Brief:
Pictures are to be omitted, and every entry below is to be restated exactly.

Stored records
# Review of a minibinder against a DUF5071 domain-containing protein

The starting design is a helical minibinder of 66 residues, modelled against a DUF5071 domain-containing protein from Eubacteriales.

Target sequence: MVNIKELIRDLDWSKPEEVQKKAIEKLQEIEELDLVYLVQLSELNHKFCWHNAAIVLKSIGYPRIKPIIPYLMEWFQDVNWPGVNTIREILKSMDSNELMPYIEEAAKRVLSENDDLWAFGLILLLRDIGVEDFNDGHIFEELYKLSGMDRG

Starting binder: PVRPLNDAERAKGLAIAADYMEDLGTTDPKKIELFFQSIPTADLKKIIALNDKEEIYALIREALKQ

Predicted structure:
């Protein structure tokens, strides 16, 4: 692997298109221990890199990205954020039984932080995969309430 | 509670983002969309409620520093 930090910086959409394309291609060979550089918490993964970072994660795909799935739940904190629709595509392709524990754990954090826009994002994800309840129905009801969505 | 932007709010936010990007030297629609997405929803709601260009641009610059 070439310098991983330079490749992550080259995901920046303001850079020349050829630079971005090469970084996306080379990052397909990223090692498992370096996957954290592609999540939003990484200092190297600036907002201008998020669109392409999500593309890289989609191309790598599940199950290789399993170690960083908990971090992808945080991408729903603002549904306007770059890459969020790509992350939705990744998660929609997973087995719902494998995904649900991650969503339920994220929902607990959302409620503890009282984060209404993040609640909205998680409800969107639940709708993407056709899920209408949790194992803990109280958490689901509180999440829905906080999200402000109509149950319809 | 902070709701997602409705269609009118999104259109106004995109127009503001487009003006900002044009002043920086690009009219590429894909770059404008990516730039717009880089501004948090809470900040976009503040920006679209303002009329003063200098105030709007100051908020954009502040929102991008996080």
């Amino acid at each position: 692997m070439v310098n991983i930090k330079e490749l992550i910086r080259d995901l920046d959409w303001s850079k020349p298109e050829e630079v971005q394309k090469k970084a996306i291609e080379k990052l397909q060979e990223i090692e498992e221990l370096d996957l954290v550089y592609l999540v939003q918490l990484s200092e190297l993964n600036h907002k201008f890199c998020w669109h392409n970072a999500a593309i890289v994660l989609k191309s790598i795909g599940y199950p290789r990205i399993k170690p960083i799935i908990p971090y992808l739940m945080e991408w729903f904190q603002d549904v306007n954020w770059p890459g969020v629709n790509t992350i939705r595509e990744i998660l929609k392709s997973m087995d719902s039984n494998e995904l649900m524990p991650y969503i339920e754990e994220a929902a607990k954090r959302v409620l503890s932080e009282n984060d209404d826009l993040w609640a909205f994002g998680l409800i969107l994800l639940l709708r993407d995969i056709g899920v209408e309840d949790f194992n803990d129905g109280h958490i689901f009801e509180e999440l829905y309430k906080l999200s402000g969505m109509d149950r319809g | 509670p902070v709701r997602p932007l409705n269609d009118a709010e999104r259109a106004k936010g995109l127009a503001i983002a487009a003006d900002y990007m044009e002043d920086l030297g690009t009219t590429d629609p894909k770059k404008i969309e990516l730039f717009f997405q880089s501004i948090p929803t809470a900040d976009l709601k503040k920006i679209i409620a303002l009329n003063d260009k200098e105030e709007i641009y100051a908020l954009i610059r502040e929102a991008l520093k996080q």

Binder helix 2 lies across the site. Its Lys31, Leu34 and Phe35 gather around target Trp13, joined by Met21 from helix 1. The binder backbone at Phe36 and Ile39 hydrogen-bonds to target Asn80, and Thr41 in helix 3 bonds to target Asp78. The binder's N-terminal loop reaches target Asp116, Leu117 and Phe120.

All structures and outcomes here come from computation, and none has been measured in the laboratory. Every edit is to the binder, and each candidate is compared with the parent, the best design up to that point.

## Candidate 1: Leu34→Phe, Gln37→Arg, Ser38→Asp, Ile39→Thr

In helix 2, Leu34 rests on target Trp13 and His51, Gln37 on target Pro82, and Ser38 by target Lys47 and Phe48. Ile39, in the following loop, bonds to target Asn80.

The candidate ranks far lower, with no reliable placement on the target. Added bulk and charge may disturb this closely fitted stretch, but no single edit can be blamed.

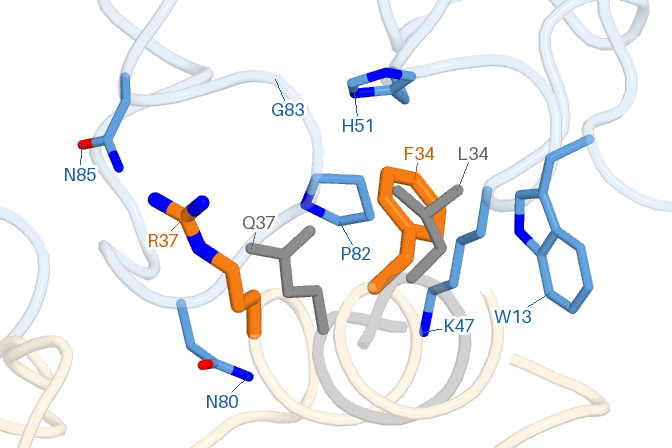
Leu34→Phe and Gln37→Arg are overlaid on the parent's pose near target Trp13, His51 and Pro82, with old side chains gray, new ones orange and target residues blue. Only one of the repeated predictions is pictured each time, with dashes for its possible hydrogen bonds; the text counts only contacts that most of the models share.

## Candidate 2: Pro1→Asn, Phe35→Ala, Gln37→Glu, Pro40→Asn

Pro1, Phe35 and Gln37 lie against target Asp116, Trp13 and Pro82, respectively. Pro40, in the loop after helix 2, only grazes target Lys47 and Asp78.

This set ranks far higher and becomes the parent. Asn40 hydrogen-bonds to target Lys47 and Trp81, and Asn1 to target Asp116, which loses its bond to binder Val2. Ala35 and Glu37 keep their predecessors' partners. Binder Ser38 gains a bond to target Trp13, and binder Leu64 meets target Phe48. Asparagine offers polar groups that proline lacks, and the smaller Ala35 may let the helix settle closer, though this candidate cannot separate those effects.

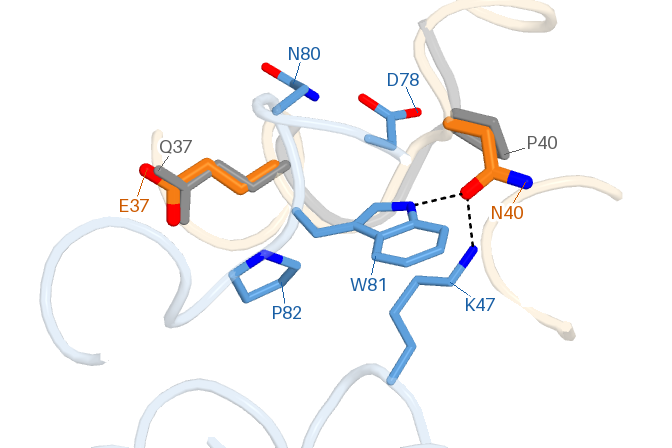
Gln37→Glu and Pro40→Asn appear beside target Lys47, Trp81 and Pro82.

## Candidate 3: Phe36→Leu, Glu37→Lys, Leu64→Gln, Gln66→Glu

Response to the exercise:
# Review of a minibinder against a DUF5071 domain-containing protein

The starting design is a helical minibinder of 66 residues, modelled against a DUF5071 domain-containing protein from Eubacteriales.

Target sequence: MVNIKELIRDLDWSKPEEVQKKAIEKLQEIEELDLVYLVQLSELNHKFCWHNAAIVLKSIGYPRIKPIIPYLMEWFQDVNWPGVNTIREILKSMDSNELMPYIEEAAKRVLSENDDLWAFGLILLLRDIGVEDFNDGHIFEELYKLSGMDRG

Starting binder: PVRPLNDAERAKGLAIAADYMEDLGTTDPKKIELFFQSIPTADLKKIIALNDKEEIYALIREALKQ

Predicted structure:
């Protein structure tokens, strides 16, 4: 692997298109221990890199990205954020039984932080995969309430 | 509670983002969309409620520093 930090910086959409394309291609060979550089918490993964970072994660795909799935739940904190629709595509392709524990754990954090826009994002994800309840129905009801969505 | 932007709010936010990007030297629609997405929803709601260009641009610059 070439310098991983330079490749992550080259995901920046303001850079020349050829630079971005090469970084996306080379990052397909990223090692498992370096996957954290592609999540939003990484200092190297600036907002201008998020669109392409999500593309890289989609191309790598599940199950290789399993170690960083908990971090992808945080991408729903603002549904306007770059890459969020790509992350939705990744998660929609997973087995719902494998995904649900991650969503339920994220929902607990959302409620503890009282984060209404993040609640909205998680409800969107639940709708993407056709899920209408949790194992803990109280958490689901509180999440829905906080999200402000109509149950319809 | 902070709701997602409705269609009118999104259109106004995109127009503001487009003006900002044009002043920086690009009219590429894909770059404008990516730039717009880089501004948090809470900040976009503040920006679209303002009329003063200098105030709007100051908020954009502040929102991008996080």
């Amino acid at each position: 692997m070439v310098n991983i930090k330079e490749l992550i910086r080259d995901l920046d959409w303001s850079k020349p298109e050829e630079v971005q394309k090469k970084a996306i291609e080379k990052l397909q060979e990223i090692e498992e221990l370096d996957l954290v550089y592609l999540v939003q918490l990484s200092e190297l993964n600036h907002k201008f890199c998020w669109h392409n970072a999500a593309i890289v994660l989609k191309s790598i795909g599940y199950p290789r990205i399993k170690p960083i799935i908990p971090y992808l739940m945080e991408w729903f904190q603002d549904v306007n954020w770059p890459g969020v629709n790509t992350i939705r595509e990744i998660l929609k392709s997973m087995d719902s039984n494998e995904l649900m524990p991650y969503i339920e754990e994220a929902a607990k954090r959302v409620l503890s932080e009282n984060d209404d826009l993040w609640a909205f994002g998680l409800i969107l994800l639940l709708r993407d995969i056709g899920v209408e309840d949790f194992n803990d129905g109280h958490i689901f009801e509180e999440l829905y309430k906080l999200s402000g969505m109509d149950r319809g | 509670p902070v709701r997602p932007l409705n269609d009118a709010e999104r259109a106004k936010g995109l127009a503001i983002a487009a003006d900002y990007m044009e002043d920086l030297g690009t009219t590429d629609p894909k770059k404008i969309e990516l730039f717009f997405q880089s501004i948090p929803t809470a900040d976009l709601k503040k920006i679209i409620a303002l009329n003063d260009k200098e105030e709007i641009y100051a908020l954009i610059r502040e929102a991008l520093k996080q």

Binder helix 2 lies across the site. Its Lys31, Leu34 and Phe35 gather around target Trp13, joined by Met21 from helix 1. The binder backbone at Phe36 and Ile39 hydrogen-bonds to target Asn80, and Thr41 in helix 3 bonds to target Asp78. The binder's N-terminal loop reaches target Asp116, Leu117 and Phe120.

All structures and outcomes here come from computation, and none has been measured in the laboratory. Every edit is to the binder, and each candidate is compared with the parent, the best design up to that point.

## Candidate 1: Leu34→Phe, Gln37→Arg, Ser38→Asp, Ile39→Thr

In helix 2, Leu34 rests on target Trp13 and His51, Gln37 on target Pro82, and Ser38 by target Lys47 and Phe48. Ile39, in the following loop, bonds to target Asn80.

The candidate ranks far lower, with no reliable placement on the target. Added bulk and charge may disturb this closely fitted stretch, but no single edit can be blamed.

Leu34→Phe and Gln37→Arg are overlaid on the parent's pose near target Trp13, His51 and Pro82, with old side chains gray, new ones orange and target residues blue. Only one of the repeated predictions is pictured each time, with dashes for its possible hydrogen bonds; the text counts only contacts that most of the models share.

## Candidate 2: Pro1→Asn, Phe35→Ala, Gln37→Glu, Pro40→Asn

Pro1, Phe35 and Gln37 lie against target Asp116, Trp13 and Pro82, respectively. Pro40, in the loop after helix 2, only grazes target Lys47 and Asp78.

This set ranks far higher and becomes the parent. Asn40 hydrogen-bonds to target Lys47 and Trp81, and Asn1 to target Asp116, which loses its bond to binder Val2. Ala35 and Glu37 keep their predecessors' partners. Binder Ser38 gains a bond to target Trp13, and binder Leu64 meets target Phe48. Asparagine offers polar groups that proline lacks, and the smaller Ala35 may let the helix settle closer, though this candidate cannot separate those effects.

Gln37→Glu and Pro40→Asn appear beside target Lys47, Trp81 and Pro82.

## Candidate 3: Phe36→Leu, Glu37→Lys, Leu64→Gln, Gln66→Glu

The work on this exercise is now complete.